Durante o mês de Agosto acontece, em todo o Brasil, a campanha #AgostoLilás tendo por o objetivo sensibilizar a população em relação a prevenção e enfrentamento à violência contra a mulher, incentivando as denúncias de agressão, que podem ser físicas, psicológicas, sexuais, morais e até patrimoniais. Em 2020 especial, o #AgostoLilás comemora também os 14 anos da Lei Maria da Penha.
Em Pernambuco, os professores universitários Cristiano Carrilho e Regina Célia, ligados, respectivamente, a Academia Brasileira de Ciências Criminais e ao Instituto Maria da Penha, realizam em Agosto várias articulações e campanhas de mobilização em relação ao enfrentamento a violência doméstica.

As várias formas de violência doméstica também provocam transtornos mentais, doenças sexualmente transmissíveis, gravidez indesejada, distúrbios sexuais entre outros agravos. A Lei Maria da Penha, sancionada em 7 de agosto de 2006, foi editada no Brasil para inibir as ocorrências de violência doméstica no Brasil. O nome foi escolhido em homenagem à farmacêutica cearense Maria da Penha Maia Fernandes, que sofreu agressões do ex-marido por 23 anos e ficou paraplégica após uma tentativa de assassinato. O julgamento de seu caso demorou justamente por falta de uma legislação que atendesse claramente os crimes contra a mulher. Hoje, a lei 11.340/2006 considera o crime de violência doméstica e familiar contra a mulher como sendo “qualquer ação ou omissão baseada no gênero que lhe cause morte, lesão, sofrimento físico, sexual ou psicológico e dano moral ou patrimonial”.

Por meio do Ligue 180, canal para denúncias de violência contra a mulher, são realizadas milhares de notificações, sendo a violência física foi o crime mais registrado, seguido da violência psicológica e da violência sexual.

Segundo o presidente da ABCCRIM, professor Cristiano Carrilho, do ponto de vista jurídico, a violência contra as mulheres é uma violação aos direitos humanos e um grave problema social que pode acarretar consequências como: mortes, lesões, traumas físicos e psicológicos diminuindo a qualidade de vida das mulheres e abalando suas famílias, ocasionando graves prejuízos à sua autonomia e autoestima.

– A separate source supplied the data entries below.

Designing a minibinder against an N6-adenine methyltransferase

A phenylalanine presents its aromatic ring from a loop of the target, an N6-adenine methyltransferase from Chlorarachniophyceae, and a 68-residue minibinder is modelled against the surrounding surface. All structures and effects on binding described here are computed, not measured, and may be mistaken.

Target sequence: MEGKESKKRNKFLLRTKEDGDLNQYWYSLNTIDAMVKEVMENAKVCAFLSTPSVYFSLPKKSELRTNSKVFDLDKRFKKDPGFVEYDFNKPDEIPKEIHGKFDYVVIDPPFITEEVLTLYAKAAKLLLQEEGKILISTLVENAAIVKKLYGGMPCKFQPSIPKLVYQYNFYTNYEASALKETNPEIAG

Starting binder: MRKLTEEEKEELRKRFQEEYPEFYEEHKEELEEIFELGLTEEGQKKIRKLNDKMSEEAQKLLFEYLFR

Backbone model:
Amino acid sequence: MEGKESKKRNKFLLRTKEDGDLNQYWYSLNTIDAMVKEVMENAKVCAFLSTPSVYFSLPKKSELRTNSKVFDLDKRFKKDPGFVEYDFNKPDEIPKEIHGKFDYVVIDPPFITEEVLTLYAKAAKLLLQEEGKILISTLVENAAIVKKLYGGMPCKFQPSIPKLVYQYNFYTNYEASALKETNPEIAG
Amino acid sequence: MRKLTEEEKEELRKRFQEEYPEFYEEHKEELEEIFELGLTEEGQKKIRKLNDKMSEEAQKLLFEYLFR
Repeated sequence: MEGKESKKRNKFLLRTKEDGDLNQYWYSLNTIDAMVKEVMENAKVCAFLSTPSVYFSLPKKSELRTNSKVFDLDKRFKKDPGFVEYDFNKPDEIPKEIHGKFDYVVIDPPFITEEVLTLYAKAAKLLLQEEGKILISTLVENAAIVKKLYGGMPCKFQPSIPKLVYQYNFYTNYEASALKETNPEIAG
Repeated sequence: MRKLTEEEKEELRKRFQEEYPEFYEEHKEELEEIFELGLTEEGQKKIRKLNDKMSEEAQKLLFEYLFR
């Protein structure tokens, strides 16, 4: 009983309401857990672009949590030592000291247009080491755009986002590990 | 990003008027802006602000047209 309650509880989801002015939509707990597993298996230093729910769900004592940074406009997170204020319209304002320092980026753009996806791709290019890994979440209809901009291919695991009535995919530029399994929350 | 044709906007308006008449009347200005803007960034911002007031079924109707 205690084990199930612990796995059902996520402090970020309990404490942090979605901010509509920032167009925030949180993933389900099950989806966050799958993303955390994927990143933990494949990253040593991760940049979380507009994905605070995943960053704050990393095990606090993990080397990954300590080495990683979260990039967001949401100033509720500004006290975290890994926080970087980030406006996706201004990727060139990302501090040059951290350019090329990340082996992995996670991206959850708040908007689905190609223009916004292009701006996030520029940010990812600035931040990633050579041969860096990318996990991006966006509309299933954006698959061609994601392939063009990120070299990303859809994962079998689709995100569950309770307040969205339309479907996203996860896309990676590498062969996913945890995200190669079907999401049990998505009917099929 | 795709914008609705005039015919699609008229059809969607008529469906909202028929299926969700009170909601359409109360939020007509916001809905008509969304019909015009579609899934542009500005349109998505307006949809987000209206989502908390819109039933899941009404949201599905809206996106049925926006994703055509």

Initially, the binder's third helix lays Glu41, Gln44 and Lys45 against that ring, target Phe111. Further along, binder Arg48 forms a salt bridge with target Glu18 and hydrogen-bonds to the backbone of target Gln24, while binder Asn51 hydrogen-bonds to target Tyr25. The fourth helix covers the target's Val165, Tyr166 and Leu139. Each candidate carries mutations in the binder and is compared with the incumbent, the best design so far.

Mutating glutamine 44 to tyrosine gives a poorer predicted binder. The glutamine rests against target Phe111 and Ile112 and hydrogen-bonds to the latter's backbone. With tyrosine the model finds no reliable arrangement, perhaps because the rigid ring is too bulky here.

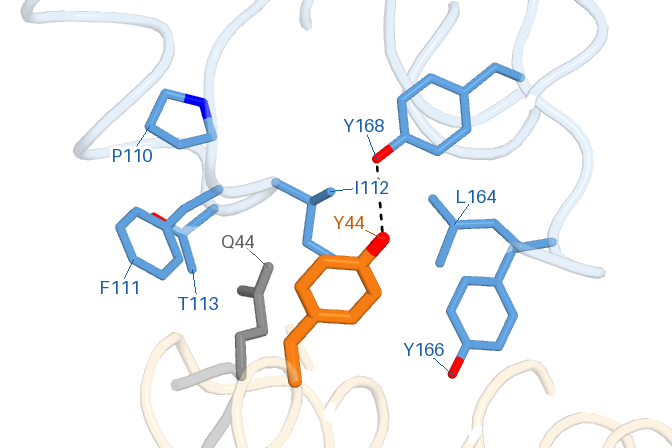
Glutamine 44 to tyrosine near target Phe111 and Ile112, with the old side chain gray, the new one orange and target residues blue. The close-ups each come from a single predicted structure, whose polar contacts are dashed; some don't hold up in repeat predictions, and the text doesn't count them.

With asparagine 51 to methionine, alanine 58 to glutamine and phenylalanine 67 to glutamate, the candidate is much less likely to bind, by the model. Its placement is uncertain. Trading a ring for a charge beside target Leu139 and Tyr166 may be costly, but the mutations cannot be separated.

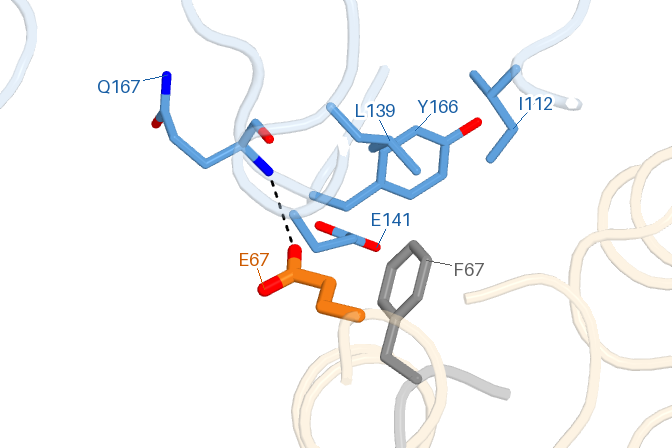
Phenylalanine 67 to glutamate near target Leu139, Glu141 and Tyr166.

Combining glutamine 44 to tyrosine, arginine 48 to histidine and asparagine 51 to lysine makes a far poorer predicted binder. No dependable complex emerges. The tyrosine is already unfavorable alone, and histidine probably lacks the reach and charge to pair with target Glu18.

Desde 2017, a ABCCRIM promove a campanha AGOSTO LILÁS, através da articulação entre instituições de ensino e pesquisa, governos, empresas e sociedade, reunindo líderes de diversas áreas do conhecimento e realizando publicações em parceria com a Comissão de Direitos Humanos do Tribunal de Justiça de Pernambuco e as presidências das comissões de Direitos Humanos das Câmaras Municipais de Olinda e Recife.

Já o Instituto Maria da Penha, além de promover várias campanhas, firmou convênios de cooperação com instituições de ensino superior para elaboração e execução de cursos de capacitação e de aperfeiçoamento, direcionados aos estudantes universitários e membros de comunidades da Região Metropolitana do Recife e Estado de Pernambuco sobre cidadania, violência doméstica e familiar contra a mulher, Lei Maria da Penha e temas correlatos, ofertados de forma gratuita atualmente nas cidades de Jaboatão dos Guararapes (Faculdade Metropolitana) e em Recife (UNISSÃOMIGUEL).

Denúncias envolvendo a violência contra a mulher, devem ser feitas em delegacias e órgãos especializados. O Ligue 180, central de atendimento à mulher, funciona 24 horas por dia, é gratuito e confidencial. O canal recebe as denúncias e esclarece dúvidas sobre os diferentes tipos de violência aos quais as mulheres estão sujeitas. As manifestações também são recebidas por e-mail, no endereço [email protected].

Mesmo se a vítima não registrar ocorrência, qualquer cidadão pode utilizar o Ligue 180 ou ir a uma delegacia para denunciar uma agressão que tenham presenciado.